Dabei bin ich ein echter Strauss-Fan. Der Rosenkavalier war die erste Oper, die ich auf Stehplatz im Alter von 15 Jahren sehen konnte.
Aber ich erfreue mich an deinen Kritiken. Ich glaube, Wien ist schon das richtige Pflaster für dich, oder?

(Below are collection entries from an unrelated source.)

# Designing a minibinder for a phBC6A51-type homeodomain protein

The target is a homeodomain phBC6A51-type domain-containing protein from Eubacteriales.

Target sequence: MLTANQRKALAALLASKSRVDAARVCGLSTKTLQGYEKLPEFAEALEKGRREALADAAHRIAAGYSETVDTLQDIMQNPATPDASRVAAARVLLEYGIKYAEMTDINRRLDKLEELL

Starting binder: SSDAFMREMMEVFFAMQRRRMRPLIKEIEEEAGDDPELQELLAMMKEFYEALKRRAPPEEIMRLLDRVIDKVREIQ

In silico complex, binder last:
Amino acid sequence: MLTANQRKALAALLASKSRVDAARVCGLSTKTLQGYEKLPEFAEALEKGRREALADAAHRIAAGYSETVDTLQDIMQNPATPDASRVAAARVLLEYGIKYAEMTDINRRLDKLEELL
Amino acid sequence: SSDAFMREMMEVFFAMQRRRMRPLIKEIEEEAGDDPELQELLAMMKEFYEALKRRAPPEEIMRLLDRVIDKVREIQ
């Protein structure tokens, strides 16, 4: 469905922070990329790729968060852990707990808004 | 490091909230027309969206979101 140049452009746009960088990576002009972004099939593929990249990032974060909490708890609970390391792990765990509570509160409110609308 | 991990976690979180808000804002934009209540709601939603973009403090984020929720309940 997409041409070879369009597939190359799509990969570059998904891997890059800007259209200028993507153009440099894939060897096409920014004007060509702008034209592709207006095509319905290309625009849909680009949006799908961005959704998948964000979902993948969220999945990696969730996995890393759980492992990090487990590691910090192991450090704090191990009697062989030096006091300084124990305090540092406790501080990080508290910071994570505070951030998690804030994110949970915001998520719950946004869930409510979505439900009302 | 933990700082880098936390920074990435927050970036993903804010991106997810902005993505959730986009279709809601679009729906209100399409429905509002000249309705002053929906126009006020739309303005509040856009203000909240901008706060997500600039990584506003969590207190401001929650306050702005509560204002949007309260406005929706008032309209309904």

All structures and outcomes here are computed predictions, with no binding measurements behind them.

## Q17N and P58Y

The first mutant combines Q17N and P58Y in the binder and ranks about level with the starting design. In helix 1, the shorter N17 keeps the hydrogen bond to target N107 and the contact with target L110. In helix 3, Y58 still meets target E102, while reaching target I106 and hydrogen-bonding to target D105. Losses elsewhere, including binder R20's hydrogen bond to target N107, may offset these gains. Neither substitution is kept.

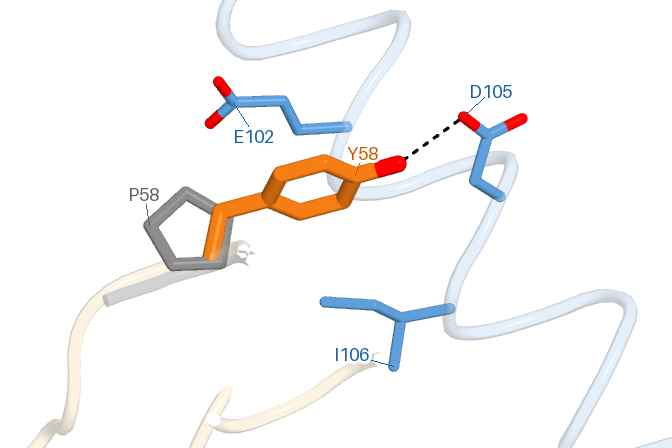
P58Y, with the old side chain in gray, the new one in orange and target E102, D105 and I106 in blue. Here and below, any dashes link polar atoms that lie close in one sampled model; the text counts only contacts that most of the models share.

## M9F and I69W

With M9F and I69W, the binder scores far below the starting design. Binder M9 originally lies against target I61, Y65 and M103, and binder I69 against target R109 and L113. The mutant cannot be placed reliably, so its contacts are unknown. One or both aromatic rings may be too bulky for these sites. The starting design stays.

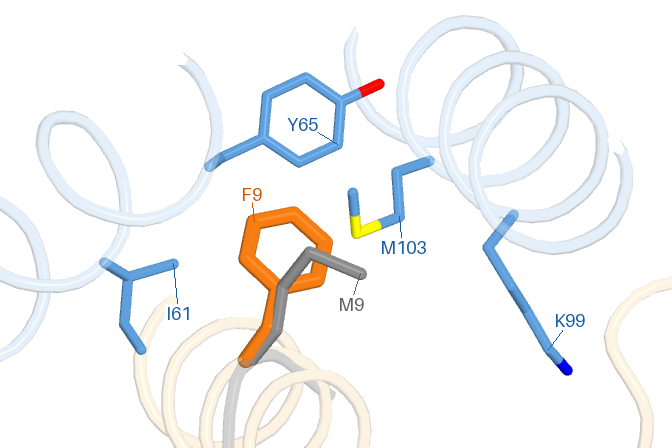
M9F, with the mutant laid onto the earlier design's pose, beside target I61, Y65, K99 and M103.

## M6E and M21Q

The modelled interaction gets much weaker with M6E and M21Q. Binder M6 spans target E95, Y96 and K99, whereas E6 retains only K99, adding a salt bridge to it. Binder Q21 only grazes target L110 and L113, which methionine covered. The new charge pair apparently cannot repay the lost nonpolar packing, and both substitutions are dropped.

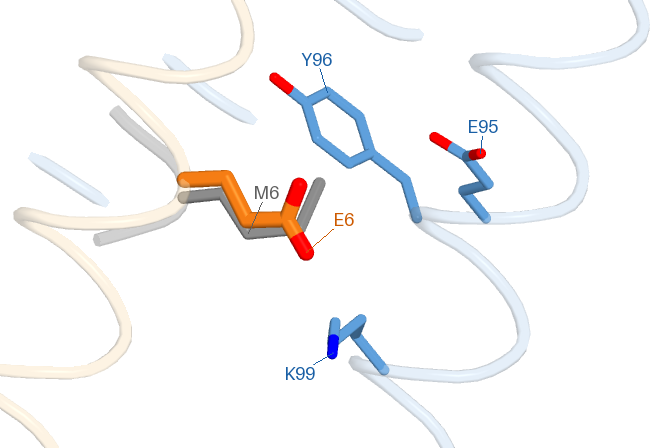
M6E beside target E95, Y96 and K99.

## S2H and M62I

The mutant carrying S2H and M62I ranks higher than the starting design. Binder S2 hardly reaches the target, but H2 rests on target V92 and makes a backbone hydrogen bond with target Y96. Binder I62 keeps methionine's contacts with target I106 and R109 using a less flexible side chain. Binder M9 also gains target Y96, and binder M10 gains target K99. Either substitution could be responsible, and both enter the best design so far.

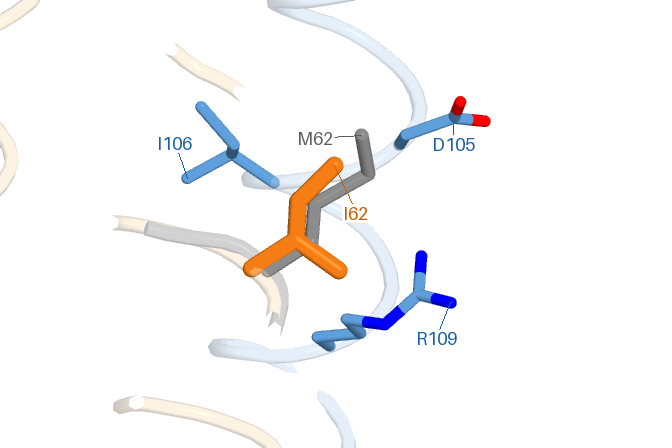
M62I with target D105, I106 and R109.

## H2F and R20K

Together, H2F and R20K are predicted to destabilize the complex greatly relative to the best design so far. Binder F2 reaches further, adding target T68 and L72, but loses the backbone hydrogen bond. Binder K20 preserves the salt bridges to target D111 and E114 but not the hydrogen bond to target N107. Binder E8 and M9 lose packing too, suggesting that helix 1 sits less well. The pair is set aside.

Dann müßtest du aber als erstes Hofmannsthal umbringen. Ich finde ja durchaus nichts Schlechtes darin, die Schattenseiten der Menschheit in Oper zu komprimieren. Beide Opern sind allerdings in einer gewissen theatralischen Definition Murks und deswegen hat man auch so oft kaum zu ertragendes Stehtheater, immerhin finde ich Kupfer, Chéreau und Berghaus noch die interessantesten „Lösungen“.
Nein, weder Hoffmannsthal noch Oscar Wilde (siehe Salome) mache ich einen Vorwurf. Ich mag beide sehr. Nur die Themen sind mir zuwider.
Ich könnte daher genauso gut Wagner ablehnen, was ich aber als begeisterter Wagnerianer nicht tue.
Einige Librettos sind mir halt aufgrund des Inhalts nicht recht. Aber das ist eine persönliche Einstellung und hat nichts mit der Güte der Werke zu tun.
Ah, gut, so verstehe ich es.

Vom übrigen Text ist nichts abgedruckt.